In a dramatic turn of events, the East African Community (EAC) has thrown its economic landscape into a whirlwind with the implementation of the new Common External Tariff (CET).
The tarrif, is a measure expected to send import costs soaring. The recently imposed CET, with a staggering maximum tariff of 35%, is a strategic move aimed at shielding local production firms and adding value to the region’s industries.
However, this protectionist stance comes with its own set of complexities and challenges, threatening to disrupt the delicate balance of regional trade and economics.
During a high-stakes webinar titled “Post-Budget 2024/25 – Disparities in the Application of EAC-CET and Impact on EAC Businesses,” Donald Tindamanyire, the Principal Customs Officer for Tariff and Valuation at the EAC Secretariat, delivered the eye-opening revelations.
The event, organized by the EAC Secretariat and RSM Eastern Africa, saw Tindamanyire unveil the contentious decision to adopt the 35% tariff on imports originating outside the trading bloc.
This decision, he claimed, was meticulously crafted to boost revenue by 5.5%, invigorate intra-regional trade, curtail importation, foster value addition, attract foreign direct investment, and generate employment opportunities for East Africans.
Yet, the optimism was quickly dampened by Tindamanyire’s sobering analysis of the non-uniform application of the agreed CET. “For example, in the FY 2024/25, there are 1,956 tariff lines under stays of applications,” he noted with a hint of frustration.
Leading this disjointed charge is Uganda, with an astonishing 901 SOAs, followed closely by Kenya at 816, Rwanda at 116, Tanzania at 89, and Burundi at 24. These SOAs predominantly target products subjected to a 25% import duty, making up 77% of all SOAs, with the remaining 25% aimed at products under the 35% duty bracket.
The most glaring inconsistencies were found in sectors critical to the EAC’s economic aspirations.
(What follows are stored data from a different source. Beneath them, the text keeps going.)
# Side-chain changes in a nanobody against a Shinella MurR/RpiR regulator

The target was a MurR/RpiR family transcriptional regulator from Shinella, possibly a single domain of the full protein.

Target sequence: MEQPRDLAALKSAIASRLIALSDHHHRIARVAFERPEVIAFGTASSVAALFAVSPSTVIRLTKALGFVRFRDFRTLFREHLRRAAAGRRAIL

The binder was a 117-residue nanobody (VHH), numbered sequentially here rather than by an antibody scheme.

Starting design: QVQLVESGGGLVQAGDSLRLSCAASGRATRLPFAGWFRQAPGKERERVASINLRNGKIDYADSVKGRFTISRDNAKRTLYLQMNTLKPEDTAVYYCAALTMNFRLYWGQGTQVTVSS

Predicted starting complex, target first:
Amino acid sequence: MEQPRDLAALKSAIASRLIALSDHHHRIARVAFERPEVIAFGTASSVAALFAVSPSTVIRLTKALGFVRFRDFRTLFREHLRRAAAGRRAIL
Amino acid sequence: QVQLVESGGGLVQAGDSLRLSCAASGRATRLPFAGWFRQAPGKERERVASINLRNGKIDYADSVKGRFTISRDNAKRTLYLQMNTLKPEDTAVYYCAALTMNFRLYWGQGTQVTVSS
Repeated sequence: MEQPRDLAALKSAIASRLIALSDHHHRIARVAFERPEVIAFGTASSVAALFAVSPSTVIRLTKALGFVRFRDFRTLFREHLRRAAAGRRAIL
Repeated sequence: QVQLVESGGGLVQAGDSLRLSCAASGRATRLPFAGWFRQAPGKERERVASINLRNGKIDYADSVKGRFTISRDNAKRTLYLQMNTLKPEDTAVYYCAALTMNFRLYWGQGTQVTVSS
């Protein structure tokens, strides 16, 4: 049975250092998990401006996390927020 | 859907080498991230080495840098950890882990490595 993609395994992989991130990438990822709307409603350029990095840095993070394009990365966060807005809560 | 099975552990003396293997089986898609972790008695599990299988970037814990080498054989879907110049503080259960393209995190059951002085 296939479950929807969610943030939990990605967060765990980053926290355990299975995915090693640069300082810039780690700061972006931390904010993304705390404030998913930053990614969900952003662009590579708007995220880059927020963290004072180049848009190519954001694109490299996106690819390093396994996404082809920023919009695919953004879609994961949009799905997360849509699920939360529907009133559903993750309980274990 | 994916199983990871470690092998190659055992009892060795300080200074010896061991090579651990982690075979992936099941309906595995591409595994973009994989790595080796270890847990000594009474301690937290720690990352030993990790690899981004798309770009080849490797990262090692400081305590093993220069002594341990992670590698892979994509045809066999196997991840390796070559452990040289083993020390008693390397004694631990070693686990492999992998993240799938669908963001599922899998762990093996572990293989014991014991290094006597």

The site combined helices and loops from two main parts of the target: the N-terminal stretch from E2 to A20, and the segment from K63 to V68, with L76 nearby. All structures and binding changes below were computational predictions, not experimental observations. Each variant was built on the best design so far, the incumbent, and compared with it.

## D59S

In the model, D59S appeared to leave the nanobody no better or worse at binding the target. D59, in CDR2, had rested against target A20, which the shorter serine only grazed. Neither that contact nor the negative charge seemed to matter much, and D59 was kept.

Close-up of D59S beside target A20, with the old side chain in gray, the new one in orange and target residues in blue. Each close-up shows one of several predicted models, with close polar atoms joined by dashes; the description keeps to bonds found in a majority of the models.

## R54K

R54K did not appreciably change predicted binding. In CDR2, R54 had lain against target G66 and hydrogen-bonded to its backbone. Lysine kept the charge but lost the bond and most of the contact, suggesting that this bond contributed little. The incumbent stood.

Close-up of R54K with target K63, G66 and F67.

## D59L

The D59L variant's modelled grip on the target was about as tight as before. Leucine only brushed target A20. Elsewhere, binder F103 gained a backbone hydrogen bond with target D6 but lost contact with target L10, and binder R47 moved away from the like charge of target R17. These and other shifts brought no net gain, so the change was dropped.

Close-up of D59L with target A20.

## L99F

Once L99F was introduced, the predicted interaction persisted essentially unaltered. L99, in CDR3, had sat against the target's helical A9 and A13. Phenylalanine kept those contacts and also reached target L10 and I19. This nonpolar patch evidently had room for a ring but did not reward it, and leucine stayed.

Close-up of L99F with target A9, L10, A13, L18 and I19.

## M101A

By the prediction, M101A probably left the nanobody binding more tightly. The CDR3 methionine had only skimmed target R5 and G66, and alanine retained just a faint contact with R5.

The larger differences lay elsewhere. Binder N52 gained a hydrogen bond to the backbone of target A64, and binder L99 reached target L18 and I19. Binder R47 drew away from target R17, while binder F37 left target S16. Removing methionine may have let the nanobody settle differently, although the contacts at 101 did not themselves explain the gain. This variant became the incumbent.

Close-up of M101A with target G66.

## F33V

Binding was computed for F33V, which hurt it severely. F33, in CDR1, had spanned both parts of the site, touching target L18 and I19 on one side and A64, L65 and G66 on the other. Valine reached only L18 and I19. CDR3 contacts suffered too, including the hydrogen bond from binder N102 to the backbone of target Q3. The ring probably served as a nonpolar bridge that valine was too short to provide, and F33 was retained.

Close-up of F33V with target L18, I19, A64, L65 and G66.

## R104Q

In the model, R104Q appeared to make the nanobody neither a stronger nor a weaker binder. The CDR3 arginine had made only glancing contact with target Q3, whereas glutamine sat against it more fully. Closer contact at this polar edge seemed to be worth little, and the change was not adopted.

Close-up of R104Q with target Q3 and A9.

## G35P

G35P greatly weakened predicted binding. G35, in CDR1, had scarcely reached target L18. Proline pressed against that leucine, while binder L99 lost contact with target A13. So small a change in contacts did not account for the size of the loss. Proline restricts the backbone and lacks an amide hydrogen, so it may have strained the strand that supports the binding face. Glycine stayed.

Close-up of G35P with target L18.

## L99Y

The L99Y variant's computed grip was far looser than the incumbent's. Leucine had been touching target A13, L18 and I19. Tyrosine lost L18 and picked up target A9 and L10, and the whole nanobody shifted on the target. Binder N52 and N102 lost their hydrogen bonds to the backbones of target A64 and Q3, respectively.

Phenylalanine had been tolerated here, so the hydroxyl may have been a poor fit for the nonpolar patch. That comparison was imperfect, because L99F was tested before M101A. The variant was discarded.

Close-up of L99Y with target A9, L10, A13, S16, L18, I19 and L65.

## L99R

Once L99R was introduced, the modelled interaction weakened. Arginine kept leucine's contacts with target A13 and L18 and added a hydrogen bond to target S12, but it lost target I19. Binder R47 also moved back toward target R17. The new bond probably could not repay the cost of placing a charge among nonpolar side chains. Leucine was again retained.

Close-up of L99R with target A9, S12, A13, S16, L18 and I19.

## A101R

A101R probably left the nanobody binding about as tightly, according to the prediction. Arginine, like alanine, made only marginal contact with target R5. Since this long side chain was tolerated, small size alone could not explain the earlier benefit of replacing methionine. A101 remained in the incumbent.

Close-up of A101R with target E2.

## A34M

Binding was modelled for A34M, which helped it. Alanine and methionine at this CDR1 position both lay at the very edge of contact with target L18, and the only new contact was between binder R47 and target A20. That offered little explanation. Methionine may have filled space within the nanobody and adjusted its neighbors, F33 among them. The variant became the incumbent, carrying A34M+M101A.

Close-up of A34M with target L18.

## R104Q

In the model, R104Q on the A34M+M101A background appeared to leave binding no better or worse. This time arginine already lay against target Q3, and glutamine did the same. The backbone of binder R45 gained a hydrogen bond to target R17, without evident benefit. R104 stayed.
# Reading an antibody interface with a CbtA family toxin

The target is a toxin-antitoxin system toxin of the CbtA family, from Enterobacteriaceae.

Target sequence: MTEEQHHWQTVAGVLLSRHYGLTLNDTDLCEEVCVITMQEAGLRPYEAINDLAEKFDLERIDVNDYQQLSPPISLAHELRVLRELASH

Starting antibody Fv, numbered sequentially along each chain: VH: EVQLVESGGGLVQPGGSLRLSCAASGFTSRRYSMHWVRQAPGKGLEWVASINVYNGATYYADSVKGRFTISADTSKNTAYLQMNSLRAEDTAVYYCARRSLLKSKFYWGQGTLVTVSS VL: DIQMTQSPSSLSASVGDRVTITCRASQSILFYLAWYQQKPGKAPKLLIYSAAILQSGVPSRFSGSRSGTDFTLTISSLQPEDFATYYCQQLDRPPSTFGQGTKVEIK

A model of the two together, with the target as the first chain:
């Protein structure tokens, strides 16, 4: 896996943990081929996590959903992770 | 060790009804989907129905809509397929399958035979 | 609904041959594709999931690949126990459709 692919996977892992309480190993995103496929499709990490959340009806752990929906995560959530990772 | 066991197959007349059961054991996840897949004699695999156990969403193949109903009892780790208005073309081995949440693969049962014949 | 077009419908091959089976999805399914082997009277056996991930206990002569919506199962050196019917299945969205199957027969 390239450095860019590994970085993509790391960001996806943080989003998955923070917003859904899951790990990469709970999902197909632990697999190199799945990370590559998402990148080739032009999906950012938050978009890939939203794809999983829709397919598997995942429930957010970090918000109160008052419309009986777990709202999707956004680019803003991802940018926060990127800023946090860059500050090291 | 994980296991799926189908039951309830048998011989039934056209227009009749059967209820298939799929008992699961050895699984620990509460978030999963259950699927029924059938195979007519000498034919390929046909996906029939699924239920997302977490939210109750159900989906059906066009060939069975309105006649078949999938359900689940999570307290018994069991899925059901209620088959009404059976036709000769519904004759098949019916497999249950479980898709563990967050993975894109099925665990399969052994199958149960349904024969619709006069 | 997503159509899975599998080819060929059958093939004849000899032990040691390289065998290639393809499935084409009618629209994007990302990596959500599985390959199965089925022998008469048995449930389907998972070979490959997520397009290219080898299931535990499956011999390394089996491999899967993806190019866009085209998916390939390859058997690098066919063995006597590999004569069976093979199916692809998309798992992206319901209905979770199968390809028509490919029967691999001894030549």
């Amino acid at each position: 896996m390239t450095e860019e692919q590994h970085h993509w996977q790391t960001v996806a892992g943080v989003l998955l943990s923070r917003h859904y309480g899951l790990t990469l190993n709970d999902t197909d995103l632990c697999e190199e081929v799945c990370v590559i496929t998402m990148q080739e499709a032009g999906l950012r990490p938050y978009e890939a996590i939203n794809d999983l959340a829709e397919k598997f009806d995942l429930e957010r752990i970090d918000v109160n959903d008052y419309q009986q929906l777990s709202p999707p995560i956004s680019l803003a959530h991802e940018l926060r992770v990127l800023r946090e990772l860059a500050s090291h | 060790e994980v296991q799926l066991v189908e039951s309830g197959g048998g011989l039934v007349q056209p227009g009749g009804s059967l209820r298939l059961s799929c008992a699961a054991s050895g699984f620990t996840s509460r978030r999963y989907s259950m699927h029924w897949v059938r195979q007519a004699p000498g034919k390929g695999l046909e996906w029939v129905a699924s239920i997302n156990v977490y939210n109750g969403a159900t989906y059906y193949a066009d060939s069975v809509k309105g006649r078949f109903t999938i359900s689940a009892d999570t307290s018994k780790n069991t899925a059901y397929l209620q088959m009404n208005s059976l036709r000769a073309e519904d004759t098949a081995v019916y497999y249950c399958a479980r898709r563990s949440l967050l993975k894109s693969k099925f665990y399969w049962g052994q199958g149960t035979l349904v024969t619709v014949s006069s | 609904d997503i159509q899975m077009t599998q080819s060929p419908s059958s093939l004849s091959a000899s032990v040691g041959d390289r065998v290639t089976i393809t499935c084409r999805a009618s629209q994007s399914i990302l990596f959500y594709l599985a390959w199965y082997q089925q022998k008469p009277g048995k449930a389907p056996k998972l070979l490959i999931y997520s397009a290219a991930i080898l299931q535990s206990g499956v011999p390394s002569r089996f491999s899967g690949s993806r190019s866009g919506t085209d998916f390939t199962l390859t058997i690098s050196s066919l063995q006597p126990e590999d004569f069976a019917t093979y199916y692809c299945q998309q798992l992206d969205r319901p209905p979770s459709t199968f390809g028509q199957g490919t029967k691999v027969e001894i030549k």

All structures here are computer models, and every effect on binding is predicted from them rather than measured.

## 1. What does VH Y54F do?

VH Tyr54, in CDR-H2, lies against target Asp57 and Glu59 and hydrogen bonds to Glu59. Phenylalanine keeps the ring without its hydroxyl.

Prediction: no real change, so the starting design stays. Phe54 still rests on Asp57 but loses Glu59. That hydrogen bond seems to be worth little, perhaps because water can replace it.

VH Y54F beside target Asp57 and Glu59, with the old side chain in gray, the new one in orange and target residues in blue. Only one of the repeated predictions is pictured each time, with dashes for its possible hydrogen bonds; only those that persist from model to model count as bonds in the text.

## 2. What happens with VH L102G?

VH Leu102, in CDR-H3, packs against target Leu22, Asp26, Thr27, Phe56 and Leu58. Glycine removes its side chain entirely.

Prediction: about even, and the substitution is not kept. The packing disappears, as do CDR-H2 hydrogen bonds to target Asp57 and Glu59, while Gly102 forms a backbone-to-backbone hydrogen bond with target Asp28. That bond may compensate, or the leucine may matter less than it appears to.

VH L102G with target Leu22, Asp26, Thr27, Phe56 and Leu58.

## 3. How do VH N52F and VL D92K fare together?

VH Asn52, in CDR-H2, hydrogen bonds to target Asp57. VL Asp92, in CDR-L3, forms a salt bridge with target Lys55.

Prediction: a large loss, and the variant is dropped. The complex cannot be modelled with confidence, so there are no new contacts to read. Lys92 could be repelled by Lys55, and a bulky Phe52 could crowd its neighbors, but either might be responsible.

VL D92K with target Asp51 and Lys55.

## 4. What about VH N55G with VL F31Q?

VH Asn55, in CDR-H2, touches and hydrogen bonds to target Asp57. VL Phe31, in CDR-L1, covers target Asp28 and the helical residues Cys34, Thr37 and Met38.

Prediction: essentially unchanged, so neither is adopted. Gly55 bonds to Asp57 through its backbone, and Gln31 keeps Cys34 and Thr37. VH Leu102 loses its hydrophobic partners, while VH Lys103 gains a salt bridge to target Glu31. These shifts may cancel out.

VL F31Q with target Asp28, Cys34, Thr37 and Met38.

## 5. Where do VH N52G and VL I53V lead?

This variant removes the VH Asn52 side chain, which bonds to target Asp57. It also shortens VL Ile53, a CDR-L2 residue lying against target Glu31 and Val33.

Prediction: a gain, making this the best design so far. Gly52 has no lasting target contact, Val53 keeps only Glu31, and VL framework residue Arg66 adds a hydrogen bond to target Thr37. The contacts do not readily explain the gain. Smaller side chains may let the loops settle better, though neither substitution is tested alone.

Cotton, textiles, and apparel sectors lead the pack with 621 tariff lines under SOA, followed by iron and steel, and agro-processing, creating a convoluted web of trade barriers that threaten to stymie the very growth the CET seeks to foster.
Josphat Karanja, the manager of Tax Consulting at RSM Eastern Africa, did not mince words in his assessment of the situation. “The annual stay order applications, which are effective for only one year, lead to uncertainties for manufacturers and traders, thus affecting crucial business decisions,” he said, highlighting the detrimental market distortions caused by the lack of uniform application of the EAC-CET.
Adrian Njau, the acting Executive Director of the East African Business Council, echoed these concerns, pointing out that the previous CET maximum rate was a more manageable 3-band structure with a maximum tariff rate of 25%.
The new 4-band tariff structure, adopted in 2022, with its 35% maximum rate, was intended to promote value addition, regional value chain integration, and protect products sufficiently produced within the region from similar imports outside the EAC bloc.
Products covered by this tariff line include dairy and meat products, cereals, cotton and textiles, iron and steel, edible oils, beverages and spirits, among others.
The East African Business Council’s Vice Chairperson, Simon Kaheru, made an impassioned plea for the uniform application of the EAC-CET to enhance intra-EAC trade, investment, and regional value chains.
He emphasized that the new trading arrangements facilitate intra-trade and create a level playing field in the EAC Customs Territory by providing a uniform tariff structure for products imported outside the EAC bloc. Kaheru called for robust public-private dialogues and partnerships to drive the uniform implementation of the EAC-CET, crucial for boosting intra-regional trade.
The webinar, a veritable gathering of over 100 industry leaders and government officials from across the region, underscored the CET’s vital role in driving intra-regional trade and called for unwavering political commitment to ensure its uniform application.
Key recommendations included building productive capacities in the region, harmonizing private sector positions on the CET, protecting local industries, applying regional duty remission schemes to promote East African manufacturers, developing industrial infrastructure for priority value chains like leather to promote value addition, and increasing awareness of the EAC-CET Version 2022 among both public and private stakeholders.
As the EAC navigates these turbulent economic waters, the uniform application of the CET remains a beacon of hope. The region’s economic future hangs in the balance, and the stakes have never been higher.
The call to action is clear: harmonize tariffs, foster dialogue, and protect the region’s burgeoning industries, or risk falling into a quagmire of economic uncertainty.